The July improvement appears broad-based. Supported by a resumption of export demand, new orders and production jumped significantly from June. The new orders component of the PMI registered a stellar 61.5 percent in July, up from 56.4 percent in June and has made a remarkable recovery from a recent low of 27.1 percent in April. Supporting an improved dynamic, the backlog of orders, an indicator of the sustainably of demand, jumped from contraction in June to growth in July.

While the July report certainly offer much-needed good news, respondent comments to the July survey are less optimistic than the survey data themselves, a reminder of the long road ahead to full output recovery for U.S. manufacturing as well as the considerable recovery risks from the widely spreading and highly unpredictable coronavirus. One respondent from the chemicals sector noted a 35 to 40 percent increase in new orders while another in the transportation sector revealed that business remains down almost 70 percent.

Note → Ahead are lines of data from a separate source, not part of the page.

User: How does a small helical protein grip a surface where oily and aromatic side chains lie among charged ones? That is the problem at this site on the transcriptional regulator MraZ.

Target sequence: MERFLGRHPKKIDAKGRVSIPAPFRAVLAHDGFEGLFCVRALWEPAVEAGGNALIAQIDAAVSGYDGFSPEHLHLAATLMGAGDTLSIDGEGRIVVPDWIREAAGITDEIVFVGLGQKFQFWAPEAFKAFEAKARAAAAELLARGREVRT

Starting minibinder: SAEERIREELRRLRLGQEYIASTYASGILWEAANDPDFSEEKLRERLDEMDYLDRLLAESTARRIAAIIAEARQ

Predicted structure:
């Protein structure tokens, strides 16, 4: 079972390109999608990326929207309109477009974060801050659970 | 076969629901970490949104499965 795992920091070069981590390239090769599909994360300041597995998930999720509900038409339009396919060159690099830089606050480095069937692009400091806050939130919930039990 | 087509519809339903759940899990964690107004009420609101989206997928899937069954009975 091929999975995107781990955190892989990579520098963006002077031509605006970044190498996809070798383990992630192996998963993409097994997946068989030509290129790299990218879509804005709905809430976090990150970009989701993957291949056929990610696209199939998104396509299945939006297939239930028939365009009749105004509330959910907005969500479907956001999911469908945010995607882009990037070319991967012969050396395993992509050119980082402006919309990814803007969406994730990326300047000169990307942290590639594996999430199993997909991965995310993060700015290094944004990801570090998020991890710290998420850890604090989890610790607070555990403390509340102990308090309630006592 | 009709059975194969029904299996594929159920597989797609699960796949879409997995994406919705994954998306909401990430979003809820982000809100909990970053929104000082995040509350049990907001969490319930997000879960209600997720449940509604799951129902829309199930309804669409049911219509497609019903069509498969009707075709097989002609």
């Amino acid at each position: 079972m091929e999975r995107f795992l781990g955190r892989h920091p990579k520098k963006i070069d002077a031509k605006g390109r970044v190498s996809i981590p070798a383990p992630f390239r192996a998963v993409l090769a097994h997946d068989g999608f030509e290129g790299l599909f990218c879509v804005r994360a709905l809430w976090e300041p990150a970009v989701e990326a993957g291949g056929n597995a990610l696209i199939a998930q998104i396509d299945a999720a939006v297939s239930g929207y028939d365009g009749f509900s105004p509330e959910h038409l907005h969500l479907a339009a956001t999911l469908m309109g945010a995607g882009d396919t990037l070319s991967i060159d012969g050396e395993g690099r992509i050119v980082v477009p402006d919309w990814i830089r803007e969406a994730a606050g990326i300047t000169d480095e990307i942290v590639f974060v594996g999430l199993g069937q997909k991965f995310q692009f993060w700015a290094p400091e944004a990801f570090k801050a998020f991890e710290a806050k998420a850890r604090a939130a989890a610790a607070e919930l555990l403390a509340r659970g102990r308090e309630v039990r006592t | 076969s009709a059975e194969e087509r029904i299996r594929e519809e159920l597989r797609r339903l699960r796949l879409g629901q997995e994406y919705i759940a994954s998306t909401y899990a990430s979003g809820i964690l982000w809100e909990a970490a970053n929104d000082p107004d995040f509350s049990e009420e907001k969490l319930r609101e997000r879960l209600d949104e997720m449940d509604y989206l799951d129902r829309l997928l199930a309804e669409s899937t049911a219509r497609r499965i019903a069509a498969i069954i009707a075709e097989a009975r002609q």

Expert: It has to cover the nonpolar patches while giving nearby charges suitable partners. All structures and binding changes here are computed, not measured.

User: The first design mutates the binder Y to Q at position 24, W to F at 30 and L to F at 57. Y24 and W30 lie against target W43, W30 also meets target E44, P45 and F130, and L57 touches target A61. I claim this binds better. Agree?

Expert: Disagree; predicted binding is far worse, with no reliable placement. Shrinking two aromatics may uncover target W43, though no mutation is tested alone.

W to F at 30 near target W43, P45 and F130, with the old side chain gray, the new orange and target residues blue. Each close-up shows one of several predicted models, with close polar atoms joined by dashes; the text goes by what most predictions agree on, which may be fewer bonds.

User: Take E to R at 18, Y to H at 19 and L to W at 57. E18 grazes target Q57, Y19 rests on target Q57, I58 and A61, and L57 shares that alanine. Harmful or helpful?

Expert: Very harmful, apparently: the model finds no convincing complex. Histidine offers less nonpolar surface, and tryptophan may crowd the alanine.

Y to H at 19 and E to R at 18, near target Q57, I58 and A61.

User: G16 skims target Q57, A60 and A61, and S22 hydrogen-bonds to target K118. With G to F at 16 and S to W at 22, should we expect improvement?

Indicative of a mixed global picture, a respondent in the fabricated metals sector noted that export orders to Brazil, South Africa and the Middle East have been largely cancelled for the balance of 2020.

A respondent from the critical machinery sector summed up the huge overall uncertainty by noting that subdued business conditions have been “driving highly conservative forecasting due to variability in ongoing pandemic-driven conditions and economic response.” In some form or another we are likely to see this sentence for many months to come.